U.S. corn futures are expected to rise in early trading Monday, as buyers focus on tighter supply outlooks amid signs of stabilizing global equity markets.
Analysts expect corn to open up three cents to five cents. In overnight electronic trading, the most-active December contract was up 4 1/2 cents or 0.6% at $7.19 a bushel.
The market continues to trade off last week's larger-than-expected reduction in U.S. Department of Agriculture production estimates. Government forecasters, cut their output forecast 4.1% from July, to 12.914 billion bushels, due to intense heat that damaged the crop.
"Futures look ready to open stronger across the board, after last week's searing volatility, as many investors may be just too tired, or on vacation, to jump in with both guns blazing again," said Bryce Knorr, analyst with agricultural publication Farm Futures in a market letter.
Uncertainty surrounding U.S. crop potential is seen providing support, as the market remains sensitive to yield and production cuts, with demand forecast to eat away at smaller 2011 production.

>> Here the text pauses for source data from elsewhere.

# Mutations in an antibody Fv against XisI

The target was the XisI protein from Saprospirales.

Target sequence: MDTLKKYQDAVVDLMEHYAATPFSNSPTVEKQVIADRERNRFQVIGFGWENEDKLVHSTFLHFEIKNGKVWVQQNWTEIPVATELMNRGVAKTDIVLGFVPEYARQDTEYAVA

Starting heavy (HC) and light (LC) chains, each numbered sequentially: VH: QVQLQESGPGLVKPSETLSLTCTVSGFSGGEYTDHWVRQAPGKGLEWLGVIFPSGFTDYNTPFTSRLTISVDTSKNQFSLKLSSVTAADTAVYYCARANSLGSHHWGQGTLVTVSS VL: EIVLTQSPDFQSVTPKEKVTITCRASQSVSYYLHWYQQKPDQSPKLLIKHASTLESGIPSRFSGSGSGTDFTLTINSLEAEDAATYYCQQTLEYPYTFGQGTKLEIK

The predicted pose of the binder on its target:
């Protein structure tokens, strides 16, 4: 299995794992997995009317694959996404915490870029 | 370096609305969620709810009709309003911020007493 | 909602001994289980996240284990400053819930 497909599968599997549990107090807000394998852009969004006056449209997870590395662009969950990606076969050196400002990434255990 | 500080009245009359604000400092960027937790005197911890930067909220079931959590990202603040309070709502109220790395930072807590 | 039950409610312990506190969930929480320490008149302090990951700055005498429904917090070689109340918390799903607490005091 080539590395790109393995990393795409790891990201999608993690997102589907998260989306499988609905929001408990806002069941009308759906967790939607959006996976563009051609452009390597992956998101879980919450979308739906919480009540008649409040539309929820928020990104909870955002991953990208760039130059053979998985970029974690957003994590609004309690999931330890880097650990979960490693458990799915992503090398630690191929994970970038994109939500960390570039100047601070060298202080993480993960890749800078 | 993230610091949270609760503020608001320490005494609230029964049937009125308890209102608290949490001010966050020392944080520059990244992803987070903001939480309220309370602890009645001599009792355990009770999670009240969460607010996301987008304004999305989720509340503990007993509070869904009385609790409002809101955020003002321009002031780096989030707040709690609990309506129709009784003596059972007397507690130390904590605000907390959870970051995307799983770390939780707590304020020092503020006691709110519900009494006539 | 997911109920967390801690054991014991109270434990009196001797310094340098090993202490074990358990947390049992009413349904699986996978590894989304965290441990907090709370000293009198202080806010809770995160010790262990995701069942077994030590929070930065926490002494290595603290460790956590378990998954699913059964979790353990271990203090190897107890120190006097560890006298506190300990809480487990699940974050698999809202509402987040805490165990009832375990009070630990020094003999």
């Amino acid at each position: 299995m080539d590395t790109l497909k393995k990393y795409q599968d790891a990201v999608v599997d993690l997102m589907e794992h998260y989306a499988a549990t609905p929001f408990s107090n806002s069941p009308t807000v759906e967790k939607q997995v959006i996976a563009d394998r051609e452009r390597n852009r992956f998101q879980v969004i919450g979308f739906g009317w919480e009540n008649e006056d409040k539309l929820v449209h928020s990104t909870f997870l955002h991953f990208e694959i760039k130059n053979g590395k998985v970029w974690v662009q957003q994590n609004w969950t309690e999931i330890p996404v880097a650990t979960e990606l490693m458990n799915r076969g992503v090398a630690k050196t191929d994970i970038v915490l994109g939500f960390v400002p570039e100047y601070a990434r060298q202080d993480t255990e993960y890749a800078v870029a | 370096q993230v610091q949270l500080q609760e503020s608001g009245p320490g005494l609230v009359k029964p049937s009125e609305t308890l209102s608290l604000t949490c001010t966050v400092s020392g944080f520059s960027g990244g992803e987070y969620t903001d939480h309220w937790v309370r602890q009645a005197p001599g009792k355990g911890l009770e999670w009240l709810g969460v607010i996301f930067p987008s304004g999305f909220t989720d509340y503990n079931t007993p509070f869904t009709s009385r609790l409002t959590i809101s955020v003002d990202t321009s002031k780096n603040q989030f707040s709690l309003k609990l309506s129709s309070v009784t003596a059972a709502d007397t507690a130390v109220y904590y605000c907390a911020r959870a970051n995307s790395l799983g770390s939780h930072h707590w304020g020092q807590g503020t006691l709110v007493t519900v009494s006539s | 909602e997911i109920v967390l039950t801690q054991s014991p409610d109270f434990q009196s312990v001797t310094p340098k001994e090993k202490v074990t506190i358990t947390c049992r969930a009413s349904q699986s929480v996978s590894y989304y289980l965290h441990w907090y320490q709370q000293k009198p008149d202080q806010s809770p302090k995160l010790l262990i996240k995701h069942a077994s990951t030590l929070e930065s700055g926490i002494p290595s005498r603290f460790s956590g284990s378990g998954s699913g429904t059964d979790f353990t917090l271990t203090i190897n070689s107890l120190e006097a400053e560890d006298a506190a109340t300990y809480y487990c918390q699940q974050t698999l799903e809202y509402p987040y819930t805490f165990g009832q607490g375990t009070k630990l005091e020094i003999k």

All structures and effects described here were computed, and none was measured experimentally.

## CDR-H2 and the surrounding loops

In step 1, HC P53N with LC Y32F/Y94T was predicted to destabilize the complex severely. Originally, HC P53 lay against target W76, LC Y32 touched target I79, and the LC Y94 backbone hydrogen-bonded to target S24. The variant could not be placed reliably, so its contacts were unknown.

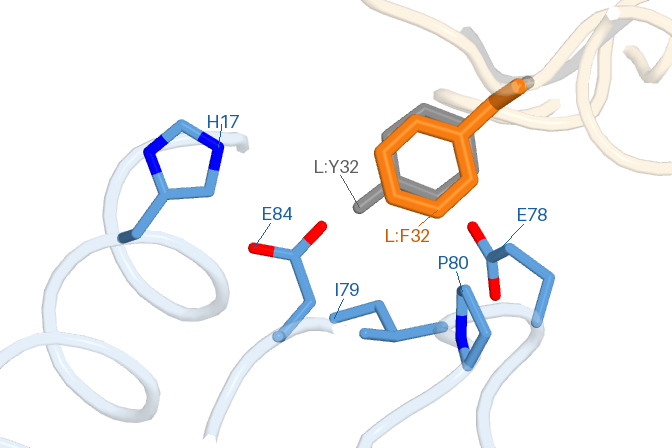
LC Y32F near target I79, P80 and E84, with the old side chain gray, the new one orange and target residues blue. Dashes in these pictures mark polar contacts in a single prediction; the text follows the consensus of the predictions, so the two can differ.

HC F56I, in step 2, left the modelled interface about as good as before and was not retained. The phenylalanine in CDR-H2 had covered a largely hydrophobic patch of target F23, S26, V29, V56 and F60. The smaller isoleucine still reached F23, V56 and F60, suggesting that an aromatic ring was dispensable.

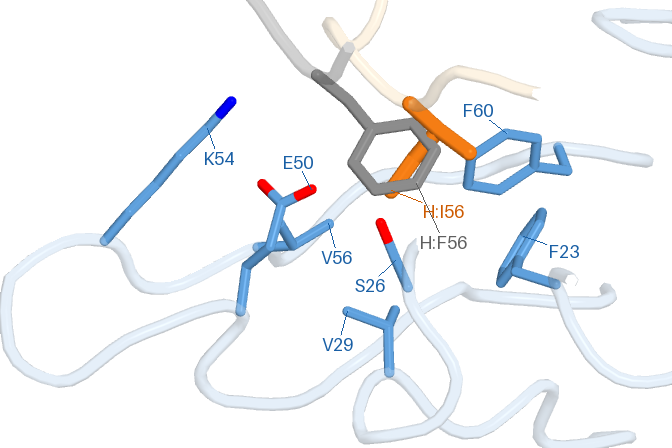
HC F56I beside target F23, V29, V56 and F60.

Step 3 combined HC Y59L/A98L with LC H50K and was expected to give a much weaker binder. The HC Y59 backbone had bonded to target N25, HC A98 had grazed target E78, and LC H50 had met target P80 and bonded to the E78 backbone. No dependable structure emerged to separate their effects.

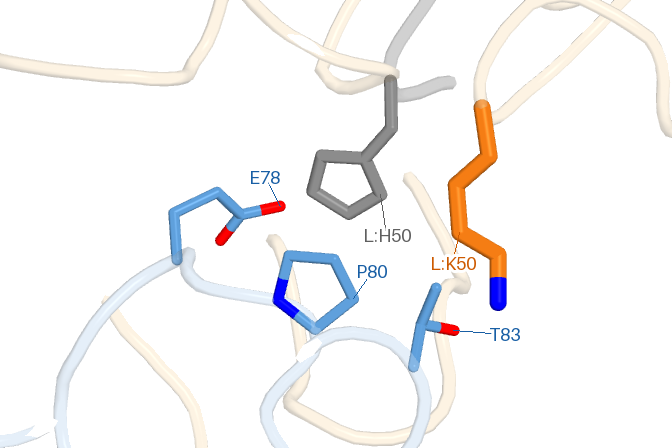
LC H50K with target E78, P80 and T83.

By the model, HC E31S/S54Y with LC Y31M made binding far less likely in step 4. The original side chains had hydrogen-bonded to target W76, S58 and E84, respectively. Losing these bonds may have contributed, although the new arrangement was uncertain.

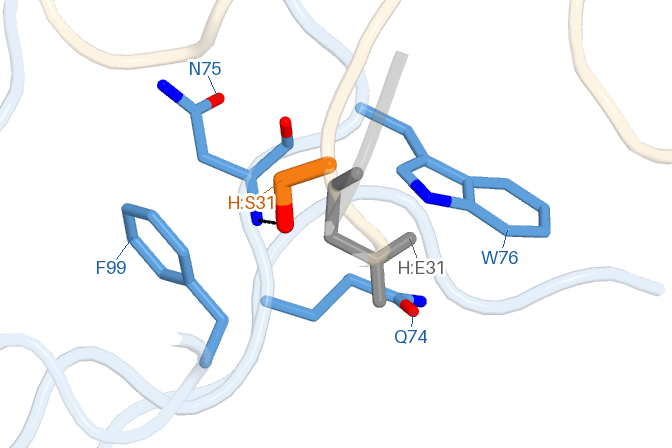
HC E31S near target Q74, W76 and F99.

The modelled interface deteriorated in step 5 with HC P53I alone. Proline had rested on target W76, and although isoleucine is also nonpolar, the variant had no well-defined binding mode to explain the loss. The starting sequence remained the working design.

Traders will keep a close eye on weekly crop-progress reports from the USDA, to see whether crop conditions will continue to deteriorate. Analysts expect crop ratings to hold steady or show a slight decline, after a recent trend of deteriorating conditions.
The USDA is scheduled to release its weekly export inspections report at 11:00 a.m. EDT and its weekly crop progress report at 4:00 p.m. EDT.

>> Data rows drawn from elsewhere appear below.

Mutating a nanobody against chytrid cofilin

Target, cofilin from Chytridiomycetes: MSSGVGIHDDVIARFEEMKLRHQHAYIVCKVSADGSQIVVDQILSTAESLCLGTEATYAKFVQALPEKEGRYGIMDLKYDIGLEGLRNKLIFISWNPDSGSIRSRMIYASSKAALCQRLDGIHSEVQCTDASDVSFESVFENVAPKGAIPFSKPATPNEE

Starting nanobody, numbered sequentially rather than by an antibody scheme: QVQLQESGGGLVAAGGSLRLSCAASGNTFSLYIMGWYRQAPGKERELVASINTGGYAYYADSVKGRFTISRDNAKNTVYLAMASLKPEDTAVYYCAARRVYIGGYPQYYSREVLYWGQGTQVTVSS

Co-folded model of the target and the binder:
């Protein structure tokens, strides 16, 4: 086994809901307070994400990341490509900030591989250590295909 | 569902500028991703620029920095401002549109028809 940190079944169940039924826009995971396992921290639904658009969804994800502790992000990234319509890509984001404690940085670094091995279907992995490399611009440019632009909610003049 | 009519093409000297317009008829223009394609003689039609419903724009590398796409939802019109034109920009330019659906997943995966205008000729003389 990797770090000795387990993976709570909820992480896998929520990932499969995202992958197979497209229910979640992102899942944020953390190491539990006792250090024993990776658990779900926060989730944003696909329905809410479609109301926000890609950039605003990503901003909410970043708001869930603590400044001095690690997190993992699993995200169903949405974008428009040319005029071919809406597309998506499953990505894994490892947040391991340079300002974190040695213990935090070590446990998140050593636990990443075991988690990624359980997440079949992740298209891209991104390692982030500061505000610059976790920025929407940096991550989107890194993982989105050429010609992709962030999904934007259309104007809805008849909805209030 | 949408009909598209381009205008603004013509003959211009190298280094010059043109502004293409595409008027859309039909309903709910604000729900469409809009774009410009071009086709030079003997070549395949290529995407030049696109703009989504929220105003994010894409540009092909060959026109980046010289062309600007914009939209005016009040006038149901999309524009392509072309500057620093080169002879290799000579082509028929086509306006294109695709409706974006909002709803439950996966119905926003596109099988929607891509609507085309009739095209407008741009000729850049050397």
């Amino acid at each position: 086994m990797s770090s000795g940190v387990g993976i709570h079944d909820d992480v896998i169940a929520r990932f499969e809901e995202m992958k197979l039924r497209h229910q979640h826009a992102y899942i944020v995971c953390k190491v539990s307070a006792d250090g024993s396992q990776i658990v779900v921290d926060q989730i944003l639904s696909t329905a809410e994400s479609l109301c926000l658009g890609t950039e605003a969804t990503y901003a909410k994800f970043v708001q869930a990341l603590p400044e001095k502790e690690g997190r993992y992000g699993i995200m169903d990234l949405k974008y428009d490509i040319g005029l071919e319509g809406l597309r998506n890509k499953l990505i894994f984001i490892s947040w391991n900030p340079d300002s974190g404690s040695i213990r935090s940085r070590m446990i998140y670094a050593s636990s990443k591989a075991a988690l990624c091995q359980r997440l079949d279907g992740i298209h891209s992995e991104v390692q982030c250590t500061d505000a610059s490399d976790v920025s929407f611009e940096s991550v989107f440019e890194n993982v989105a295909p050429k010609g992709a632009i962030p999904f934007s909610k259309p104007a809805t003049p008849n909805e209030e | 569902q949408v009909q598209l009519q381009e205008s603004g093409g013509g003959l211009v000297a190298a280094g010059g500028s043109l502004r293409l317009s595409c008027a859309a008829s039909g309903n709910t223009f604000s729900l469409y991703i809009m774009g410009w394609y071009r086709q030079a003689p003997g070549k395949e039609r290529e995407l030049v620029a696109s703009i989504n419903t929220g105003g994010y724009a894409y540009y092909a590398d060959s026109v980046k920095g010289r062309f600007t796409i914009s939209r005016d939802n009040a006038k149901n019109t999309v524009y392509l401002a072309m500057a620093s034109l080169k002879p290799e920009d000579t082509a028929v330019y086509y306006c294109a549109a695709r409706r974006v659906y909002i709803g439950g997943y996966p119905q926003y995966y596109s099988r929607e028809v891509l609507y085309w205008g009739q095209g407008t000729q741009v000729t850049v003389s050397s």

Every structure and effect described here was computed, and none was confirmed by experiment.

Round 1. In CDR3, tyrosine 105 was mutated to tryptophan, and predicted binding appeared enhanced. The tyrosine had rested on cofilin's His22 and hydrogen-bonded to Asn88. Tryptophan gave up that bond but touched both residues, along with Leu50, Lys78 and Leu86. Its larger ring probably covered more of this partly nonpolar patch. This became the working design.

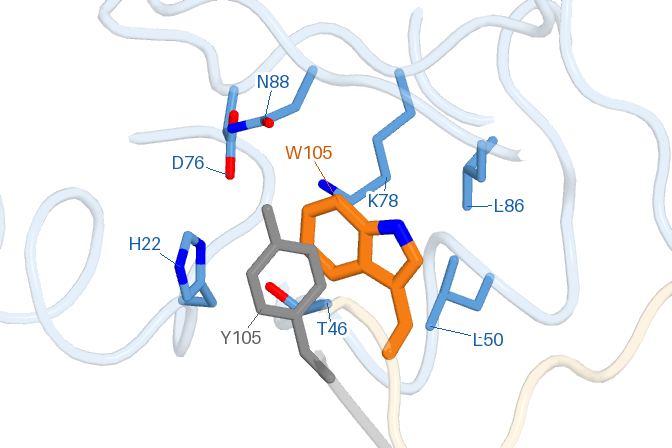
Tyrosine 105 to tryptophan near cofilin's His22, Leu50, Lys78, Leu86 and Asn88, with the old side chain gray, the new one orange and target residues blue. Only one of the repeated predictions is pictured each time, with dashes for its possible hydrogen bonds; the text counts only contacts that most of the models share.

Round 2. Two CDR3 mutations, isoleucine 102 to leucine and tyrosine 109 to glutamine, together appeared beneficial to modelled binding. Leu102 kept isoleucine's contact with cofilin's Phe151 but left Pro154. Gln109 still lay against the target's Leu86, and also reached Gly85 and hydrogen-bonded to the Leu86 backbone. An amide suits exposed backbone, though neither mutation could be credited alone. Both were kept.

"The problem this year is that there is a very fine line between producing enough grain and possibly running short, with some economists claiming that the difference between sufficient amounts of corn and rationing is three bushels per acre, said Karl Setzer, analyst with MaxYield Cooperative in West Bend, Iowa in a market note.
"Weekend Midwest rains were much more limited than expectations and even slightly drier than our forecast from Friday," Commodity Weather Group said in a morning forecast. "This has left at least 40% of the corn-belt unfavorably dry, stretching from C Indiana northwestward into southern Minnesota," CWG said in the forecast.
Rains are expected to favor the southwest and northeast corners of the Midwest over the next 10 days, with dry weather in the 11- to 15-day period, leaving most dry spots intact, CWG added.
Signs of stability in U.S. equities have traders considering the supportive fundamental picture of tighter supplies, but any shift in financial markets could quickly turn market sentiment. In early trading, U.S. equities and crude oil are higher, with the U.S. dollar index lower.